Summary: May US CPI falls a little more than expected; both headline and core figures just under zero for month; fuel prices, car insurance premiums down; food, rents up; weak inflation “an enduring theme”.
The annual rate of US inflation as measured by changes in the consumer price index (CPI) halved from nearly 3% in the period from July 2018 to February 2019. It then fluctuated in a range from 1.5% to 2.0% through 2019 before rising above 2.0% in the final months of that year. “Headline” inflation is known to be volatile and so references are often made to “core” inflation for analytical purposes. Substantially lower rates for both measures have been reported since March.
The latest CPI figures released by the Bureau of Labor Statistics indicated seasonally-adjusted consumer prices decreased by 0.1% on average in May. The fall was just under the flat result which had been expected and a smaller fall than the 0.8% drop recorded in April. On a 12-month basis, the inflation rate slowed from April’s annual rate of 0.4% to 0.2%.

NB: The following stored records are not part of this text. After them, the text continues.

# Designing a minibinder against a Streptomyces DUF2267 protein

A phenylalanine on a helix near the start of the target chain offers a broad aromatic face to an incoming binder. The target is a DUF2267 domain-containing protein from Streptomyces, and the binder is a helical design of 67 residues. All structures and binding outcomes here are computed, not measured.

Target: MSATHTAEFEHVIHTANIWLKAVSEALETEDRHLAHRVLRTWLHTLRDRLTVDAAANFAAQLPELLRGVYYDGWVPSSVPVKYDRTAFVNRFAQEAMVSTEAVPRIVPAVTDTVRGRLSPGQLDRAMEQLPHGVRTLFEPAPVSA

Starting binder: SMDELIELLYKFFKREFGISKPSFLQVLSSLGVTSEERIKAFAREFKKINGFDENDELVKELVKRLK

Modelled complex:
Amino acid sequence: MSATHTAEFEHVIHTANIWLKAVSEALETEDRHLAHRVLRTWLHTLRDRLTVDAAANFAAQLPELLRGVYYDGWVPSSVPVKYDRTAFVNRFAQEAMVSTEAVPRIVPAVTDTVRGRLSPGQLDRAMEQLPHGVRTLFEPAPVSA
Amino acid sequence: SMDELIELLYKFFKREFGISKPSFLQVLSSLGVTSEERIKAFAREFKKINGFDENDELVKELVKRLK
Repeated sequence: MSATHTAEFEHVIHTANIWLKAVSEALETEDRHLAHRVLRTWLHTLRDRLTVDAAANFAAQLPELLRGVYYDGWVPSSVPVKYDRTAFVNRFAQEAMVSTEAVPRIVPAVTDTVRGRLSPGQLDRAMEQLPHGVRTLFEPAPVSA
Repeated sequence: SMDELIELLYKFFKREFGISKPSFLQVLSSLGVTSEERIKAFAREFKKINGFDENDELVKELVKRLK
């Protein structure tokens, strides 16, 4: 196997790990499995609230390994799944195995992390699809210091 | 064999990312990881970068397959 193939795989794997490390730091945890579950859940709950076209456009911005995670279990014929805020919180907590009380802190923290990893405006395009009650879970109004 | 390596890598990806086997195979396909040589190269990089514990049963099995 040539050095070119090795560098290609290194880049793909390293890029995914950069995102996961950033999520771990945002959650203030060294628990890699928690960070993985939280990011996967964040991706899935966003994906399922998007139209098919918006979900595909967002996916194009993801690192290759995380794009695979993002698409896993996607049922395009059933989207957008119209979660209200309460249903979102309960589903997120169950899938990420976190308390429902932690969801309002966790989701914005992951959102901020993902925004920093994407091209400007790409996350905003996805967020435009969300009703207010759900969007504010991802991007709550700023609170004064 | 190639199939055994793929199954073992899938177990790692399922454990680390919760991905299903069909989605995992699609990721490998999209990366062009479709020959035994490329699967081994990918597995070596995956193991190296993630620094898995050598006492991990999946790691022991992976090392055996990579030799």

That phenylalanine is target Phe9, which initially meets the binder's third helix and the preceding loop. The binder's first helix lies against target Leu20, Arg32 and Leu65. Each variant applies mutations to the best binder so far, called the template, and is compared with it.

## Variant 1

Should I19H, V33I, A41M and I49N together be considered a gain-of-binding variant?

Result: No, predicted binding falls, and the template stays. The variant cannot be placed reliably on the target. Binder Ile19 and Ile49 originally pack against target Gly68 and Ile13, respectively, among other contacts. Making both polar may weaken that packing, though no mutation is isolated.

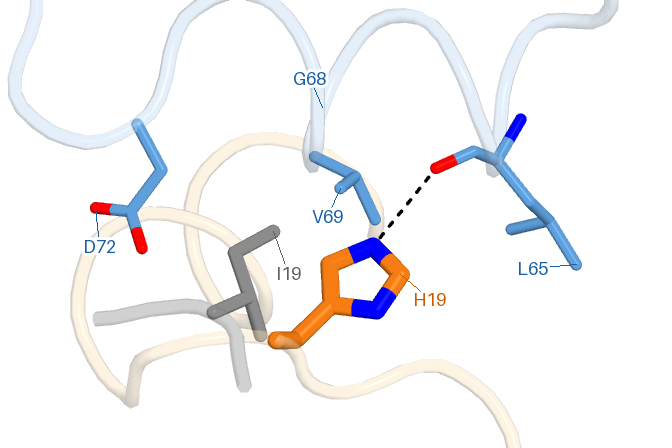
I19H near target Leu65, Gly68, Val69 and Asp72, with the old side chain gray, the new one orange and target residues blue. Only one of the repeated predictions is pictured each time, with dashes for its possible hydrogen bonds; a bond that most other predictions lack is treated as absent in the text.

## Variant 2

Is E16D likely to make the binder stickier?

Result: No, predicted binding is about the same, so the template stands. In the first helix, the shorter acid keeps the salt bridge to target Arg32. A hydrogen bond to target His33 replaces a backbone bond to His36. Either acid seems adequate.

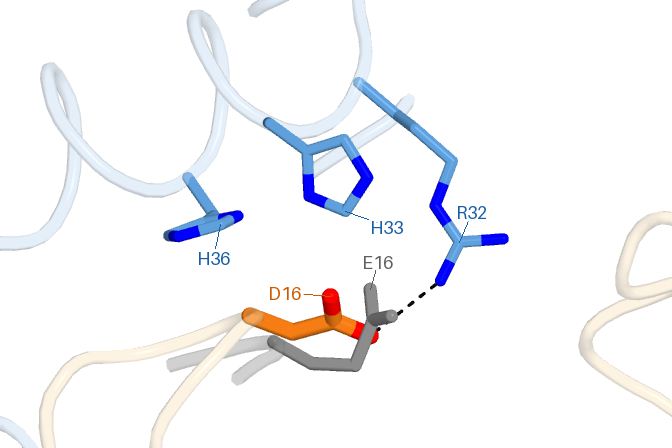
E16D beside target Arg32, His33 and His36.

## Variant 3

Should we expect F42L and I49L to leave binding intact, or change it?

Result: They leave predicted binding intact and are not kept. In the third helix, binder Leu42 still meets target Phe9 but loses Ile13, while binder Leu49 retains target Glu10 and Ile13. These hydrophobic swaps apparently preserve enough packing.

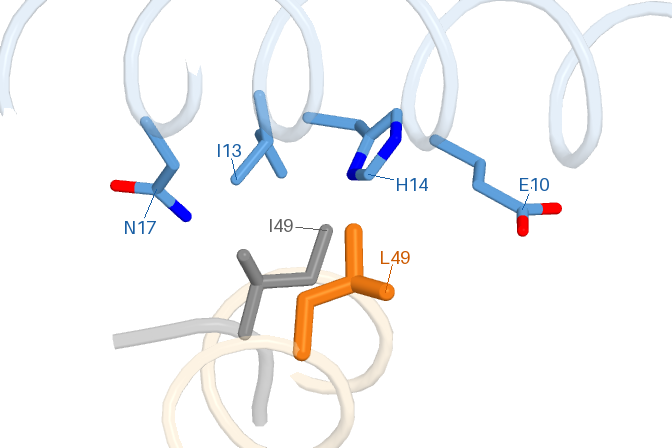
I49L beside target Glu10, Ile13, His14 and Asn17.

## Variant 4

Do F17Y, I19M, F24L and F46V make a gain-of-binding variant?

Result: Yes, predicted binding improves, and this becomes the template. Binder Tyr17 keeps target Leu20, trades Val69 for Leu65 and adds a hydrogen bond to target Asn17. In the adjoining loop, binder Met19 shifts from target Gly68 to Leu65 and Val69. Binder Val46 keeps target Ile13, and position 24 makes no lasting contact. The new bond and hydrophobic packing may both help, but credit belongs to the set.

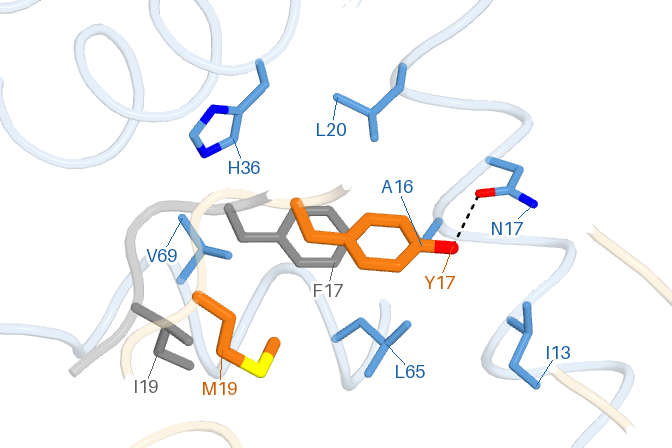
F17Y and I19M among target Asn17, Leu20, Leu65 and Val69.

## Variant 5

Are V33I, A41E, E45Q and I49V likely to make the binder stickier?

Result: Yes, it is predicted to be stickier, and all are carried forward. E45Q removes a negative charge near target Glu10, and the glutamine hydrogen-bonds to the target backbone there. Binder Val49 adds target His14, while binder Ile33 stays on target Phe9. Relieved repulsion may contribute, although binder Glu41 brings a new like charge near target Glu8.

Core inflation, a measure of inflation which strips out the volatile food and energy components of the index, also decreased on a seasonally-adjusted basis by 0.1% for the month. This too was just under the flat result which had been expected but higher than April’s comparable rate of -0.4%. The annual rate slowed from 1.4% in April to 1.2%, seasonally adjusted.
NAB Head of FX Strategy (FICC division) Ray Attrill said, “The deflationary pulse should ease from here, as activity levels pick up, but a large negative output gap should ensure that weak inflation remains an enduring theme.” ANZ economist Daniel Been was a little harder in his view. “Deflationary risks are clear.”
US Treasury bond yields fell noticeably. The 2-year yield shed 3bps to 0.18%, the 10-year yield lost 11bps to 0.72% and the 30-year yield finished 8bps lower at 1.50%.